So you have a nice piece of fish and wish to fry it up in a pan, or you have a whole chicken and wish to roast it in the oven. You’ll need some fat to keep it from sticking, or want to impart a nice crispiness to the poultry skin. You have butter, extra virgin olive oil, corn oil, canola, Crisco, lard, the list is seemingly endless.

Very often, people consider one oil or fat is as good as another. You figure that taste is a good enough reason to select one, and often you’d be right. But cooking with oils requires a bit more considerations when it comes to heat and duration and the outcome of your dish.
Most oils have what’s called a smoke point, which is a temperature threshold where the lipids begin to break down and oxidize and the fats lose nutritional value. This will leave a burnt smell and blackened appearance to the food it’s applied to if that temperature is exceeded.
I would love to have butter or a good tasting olive oil that would survive a 500° F quick roast to add a finish to some poultry, but the fact is, butter will burn at barely above 300° and unrefined olive oil is only slightly higher at 320° F.
Deep frying is also a consideration as fragrant, light oils are also significantly more expensive, so even those flavorful oils will be quite expensive to use at a few quarts at a time.

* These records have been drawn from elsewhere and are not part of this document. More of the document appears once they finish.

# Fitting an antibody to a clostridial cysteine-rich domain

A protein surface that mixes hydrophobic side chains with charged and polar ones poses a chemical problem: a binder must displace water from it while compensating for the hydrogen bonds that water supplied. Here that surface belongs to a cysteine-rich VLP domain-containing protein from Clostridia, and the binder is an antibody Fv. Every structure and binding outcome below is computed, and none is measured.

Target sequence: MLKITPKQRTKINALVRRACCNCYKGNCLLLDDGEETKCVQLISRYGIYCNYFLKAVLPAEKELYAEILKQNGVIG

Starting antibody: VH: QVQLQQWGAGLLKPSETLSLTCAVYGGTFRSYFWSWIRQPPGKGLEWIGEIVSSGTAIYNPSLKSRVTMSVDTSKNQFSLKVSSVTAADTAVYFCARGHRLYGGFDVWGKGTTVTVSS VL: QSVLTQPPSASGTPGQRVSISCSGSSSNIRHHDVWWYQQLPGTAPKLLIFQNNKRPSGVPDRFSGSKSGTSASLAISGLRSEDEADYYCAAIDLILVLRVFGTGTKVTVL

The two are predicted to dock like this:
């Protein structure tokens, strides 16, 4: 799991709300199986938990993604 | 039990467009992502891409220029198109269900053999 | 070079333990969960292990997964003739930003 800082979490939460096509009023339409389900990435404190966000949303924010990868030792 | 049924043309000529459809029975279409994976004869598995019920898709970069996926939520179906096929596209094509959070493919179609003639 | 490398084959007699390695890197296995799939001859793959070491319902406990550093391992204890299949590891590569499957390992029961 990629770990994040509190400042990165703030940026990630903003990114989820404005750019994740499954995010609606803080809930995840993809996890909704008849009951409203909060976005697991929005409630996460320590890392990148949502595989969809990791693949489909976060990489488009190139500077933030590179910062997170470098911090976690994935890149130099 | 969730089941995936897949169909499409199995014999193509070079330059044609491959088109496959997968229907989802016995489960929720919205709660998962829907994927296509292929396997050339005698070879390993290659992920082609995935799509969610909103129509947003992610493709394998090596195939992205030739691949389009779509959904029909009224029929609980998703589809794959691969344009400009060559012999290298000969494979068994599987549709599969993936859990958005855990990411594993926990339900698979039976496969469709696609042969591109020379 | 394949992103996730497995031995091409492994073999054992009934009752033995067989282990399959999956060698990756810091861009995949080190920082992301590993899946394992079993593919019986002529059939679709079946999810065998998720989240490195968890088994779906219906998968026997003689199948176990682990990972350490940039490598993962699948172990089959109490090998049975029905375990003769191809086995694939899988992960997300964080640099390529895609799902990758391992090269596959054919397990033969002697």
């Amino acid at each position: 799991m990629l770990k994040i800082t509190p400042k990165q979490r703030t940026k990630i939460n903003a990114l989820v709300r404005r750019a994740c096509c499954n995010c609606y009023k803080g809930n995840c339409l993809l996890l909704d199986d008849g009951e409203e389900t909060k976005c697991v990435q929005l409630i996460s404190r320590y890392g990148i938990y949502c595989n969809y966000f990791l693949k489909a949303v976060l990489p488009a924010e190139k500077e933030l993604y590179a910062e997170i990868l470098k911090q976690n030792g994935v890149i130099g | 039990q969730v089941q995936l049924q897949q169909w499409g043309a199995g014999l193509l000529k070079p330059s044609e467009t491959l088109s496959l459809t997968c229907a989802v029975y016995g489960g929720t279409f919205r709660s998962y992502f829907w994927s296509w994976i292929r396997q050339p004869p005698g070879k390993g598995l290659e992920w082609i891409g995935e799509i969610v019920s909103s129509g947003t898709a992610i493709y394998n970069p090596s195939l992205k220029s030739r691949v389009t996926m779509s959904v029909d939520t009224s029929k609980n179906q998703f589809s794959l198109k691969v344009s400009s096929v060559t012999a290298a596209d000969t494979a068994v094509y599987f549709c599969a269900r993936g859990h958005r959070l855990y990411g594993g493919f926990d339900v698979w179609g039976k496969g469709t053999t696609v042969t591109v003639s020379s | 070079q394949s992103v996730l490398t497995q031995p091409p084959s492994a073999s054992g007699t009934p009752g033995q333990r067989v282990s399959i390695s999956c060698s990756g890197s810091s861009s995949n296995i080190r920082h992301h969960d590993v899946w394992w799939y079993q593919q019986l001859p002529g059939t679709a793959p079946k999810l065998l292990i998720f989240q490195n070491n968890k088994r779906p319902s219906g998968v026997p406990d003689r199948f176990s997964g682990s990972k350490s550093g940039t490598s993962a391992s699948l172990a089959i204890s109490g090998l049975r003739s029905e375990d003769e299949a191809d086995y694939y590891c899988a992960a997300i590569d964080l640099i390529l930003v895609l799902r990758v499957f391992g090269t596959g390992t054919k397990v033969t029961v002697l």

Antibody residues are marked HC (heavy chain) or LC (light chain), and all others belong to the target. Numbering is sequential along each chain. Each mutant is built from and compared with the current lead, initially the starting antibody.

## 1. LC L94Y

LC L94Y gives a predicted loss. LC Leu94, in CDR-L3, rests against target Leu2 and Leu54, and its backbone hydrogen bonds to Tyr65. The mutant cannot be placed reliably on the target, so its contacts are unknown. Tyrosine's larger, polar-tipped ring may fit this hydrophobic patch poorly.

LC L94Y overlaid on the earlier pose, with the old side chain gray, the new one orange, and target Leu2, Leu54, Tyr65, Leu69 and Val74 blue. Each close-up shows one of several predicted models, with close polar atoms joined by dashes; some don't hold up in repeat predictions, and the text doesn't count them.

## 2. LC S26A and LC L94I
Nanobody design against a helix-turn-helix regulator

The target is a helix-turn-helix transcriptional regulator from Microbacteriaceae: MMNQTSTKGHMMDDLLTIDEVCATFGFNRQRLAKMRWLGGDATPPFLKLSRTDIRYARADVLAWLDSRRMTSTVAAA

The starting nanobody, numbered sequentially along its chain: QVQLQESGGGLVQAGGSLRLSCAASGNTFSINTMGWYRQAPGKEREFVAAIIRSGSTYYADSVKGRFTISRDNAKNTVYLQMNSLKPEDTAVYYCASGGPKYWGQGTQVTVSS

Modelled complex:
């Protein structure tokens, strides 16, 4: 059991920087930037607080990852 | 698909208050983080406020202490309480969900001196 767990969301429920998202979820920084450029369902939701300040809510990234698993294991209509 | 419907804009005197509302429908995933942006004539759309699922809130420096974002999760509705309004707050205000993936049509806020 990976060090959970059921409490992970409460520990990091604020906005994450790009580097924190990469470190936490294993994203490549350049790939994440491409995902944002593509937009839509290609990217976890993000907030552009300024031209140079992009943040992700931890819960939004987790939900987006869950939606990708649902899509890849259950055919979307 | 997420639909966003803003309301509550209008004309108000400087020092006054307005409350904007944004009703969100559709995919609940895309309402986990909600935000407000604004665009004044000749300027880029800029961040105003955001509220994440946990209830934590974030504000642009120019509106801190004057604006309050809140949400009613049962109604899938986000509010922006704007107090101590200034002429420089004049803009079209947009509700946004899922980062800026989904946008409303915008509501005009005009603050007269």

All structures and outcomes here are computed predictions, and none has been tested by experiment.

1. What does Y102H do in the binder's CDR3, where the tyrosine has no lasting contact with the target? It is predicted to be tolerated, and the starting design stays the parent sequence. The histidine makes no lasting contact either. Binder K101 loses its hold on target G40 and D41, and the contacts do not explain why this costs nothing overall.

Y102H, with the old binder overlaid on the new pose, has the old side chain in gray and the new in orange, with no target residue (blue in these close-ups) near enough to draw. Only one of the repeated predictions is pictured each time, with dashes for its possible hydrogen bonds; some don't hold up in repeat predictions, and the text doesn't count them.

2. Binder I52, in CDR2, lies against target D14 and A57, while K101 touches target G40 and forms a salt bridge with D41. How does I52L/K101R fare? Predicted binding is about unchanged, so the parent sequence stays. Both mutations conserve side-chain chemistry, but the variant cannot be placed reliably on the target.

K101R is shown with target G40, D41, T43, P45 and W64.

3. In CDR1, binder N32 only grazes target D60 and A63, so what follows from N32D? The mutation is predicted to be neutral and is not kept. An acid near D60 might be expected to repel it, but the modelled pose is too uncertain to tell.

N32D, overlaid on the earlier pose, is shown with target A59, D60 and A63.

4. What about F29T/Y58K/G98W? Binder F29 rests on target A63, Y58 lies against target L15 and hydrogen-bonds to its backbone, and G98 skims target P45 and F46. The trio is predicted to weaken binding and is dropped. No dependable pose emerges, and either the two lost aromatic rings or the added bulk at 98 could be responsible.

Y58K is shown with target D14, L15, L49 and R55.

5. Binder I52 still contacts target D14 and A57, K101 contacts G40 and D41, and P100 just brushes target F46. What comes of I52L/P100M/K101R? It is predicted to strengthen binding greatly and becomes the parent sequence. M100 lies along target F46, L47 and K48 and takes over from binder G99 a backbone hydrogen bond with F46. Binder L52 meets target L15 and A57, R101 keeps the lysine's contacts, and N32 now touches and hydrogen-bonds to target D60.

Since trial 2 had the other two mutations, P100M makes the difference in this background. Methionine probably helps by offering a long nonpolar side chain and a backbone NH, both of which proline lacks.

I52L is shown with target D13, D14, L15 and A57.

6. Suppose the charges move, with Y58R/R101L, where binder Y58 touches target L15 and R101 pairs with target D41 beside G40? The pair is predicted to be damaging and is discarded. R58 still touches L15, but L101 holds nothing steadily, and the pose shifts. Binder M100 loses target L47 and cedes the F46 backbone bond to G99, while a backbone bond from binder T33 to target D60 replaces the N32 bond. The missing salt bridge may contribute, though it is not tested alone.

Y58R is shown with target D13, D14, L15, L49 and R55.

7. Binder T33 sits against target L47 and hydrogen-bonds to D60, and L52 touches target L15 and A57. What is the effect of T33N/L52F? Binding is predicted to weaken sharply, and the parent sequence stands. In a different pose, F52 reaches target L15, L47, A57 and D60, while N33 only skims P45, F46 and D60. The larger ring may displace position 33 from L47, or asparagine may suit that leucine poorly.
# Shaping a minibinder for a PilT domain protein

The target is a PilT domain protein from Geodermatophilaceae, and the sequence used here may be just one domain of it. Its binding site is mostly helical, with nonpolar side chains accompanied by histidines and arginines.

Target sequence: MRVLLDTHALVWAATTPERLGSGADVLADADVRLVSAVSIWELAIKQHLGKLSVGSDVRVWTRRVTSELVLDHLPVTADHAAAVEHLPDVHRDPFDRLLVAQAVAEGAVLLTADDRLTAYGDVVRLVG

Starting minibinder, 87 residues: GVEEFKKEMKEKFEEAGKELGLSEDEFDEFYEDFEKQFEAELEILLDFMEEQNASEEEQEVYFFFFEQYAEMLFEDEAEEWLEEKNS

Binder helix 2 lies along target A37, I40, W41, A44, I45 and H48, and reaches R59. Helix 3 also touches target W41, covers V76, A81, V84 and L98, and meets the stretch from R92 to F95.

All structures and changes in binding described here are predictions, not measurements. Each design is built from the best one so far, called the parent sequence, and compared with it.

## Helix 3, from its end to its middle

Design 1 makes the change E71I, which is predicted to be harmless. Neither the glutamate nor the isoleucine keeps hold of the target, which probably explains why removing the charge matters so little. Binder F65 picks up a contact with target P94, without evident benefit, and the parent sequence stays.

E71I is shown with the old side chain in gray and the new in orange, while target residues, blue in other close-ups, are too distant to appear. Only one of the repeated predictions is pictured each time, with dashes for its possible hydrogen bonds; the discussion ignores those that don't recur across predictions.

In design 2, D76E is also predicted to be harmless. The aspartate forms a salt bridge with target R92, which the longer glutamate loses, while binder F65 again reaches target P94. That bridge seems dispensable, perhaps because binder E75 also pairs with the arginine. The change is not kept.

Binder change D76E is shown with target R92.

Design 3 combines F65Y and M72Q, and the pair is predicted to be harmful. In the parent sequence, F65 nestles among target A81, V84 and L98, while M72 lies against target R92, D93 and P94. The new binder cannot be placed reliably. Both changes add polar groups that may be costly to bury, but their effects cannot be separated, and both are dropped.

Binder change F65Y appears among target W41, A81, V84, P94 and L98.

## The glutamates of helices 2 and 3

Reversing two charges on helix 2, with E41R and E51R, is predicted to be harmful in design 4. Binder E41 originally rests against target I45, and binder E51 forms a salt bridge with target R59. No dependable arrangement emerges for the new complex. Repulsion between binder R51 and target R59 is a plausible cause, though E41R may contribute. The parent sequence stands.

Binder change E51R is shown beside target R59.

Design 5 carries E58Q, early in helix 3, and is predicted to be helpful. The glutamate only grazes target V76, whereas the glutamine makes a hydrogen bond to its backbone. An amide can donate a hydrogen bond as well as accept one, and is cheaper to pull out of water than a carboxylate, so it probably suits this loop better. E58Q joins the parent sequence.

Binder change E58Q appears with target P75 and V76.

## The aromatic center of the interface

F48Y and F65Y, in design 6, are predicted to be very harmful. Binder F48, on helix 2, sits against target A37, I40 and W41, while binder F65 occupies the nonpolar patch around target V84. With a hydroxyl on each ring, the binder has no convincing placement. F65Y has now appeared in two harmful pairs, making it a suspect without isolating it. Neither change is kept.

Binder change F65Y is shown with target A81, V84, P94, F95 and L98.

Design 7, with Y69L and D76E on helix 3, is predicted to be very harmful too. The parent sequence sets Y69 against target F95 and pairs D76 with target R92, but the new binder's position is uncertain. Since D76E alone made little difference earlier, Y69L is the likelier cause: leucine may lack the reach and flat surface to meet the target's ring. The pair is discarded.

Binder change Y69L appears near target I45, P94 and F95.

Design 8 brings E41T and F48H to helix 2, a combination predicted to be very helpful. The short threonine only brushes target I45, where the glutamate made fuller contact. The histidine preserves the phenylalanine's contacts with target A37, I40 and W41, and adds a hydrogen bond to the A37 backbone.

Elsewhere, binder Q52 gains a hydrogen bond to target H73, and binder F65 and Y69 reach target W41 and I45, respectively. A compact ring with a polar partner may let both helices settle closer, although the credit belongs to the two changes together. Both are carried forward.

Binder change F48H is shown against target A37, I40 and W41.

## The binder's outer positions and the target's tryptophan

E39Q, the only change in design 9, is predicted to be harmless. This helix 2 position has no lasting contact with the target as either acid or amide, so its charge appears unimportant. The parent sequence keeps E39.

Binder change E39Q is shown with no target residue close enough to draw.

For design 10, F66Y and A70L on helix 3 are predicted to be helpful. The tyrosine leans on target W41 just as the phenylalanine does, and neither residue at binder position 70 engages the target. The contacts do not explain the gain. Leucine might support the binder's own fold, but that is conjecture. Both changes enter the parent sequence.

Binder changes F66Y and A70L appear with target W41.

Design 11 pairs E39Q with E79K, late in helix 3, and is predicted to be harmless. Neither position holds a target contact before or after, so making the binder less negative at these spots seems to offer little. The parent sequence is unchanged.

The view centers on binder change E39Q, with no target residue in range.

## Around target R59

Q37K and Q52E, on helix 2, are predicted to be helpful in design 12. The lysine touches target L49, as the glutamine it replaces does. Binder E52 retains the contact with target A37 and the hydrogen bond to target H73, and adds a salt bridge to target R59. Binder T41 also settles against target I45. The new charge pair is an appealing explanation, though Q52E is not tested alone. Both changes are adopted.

The following chart has the smoke points of many common fats:
| Fat/Oil | In Degrees Fahrenheit |
| Avocado | 520 |
| Peanut (Refined) | 450 |
| Safflower | 450 |
| Sunflower | 440 |
| Vegetable (Refined) | 428 |
| “Cooking” Olive Oil | 410 |
| Sesame Oil (Refined) | 410 |
| Rapeseed / Canola | 410 |
| Lard | 374 |
| Corn Oil | 352 |
| Coconut oil | 350 |
| Peanut Oil (Refined) | 320 |
| Extra Virgin Olive Oil | 320 |
| Butter | 302 |
If you’re going after a short saute for a piece of fish (which often has a lower need for high temperatures), you can use a cooking olive oil that has had a refinement to remove the proteins that break down. This removes much of the aromatics of the oil, but you can get away with it if you’re gentle. That turkey would be great with butter, but as it has one of the lowest breakdown temperatures in the selection, you’re better off selecting corn, safflower, or peanut, so the browning is of the skin and not the oil conducting heat.
Lard has been seeing a resurgence in use lately, for reasons which escape me, but as most deep frying that is done with it is at 325-350° F, it’s acceptable if a frying thermometer is used and monitored continuously. And that extra virgin olive oil? Save it for the salad dressings and sauces.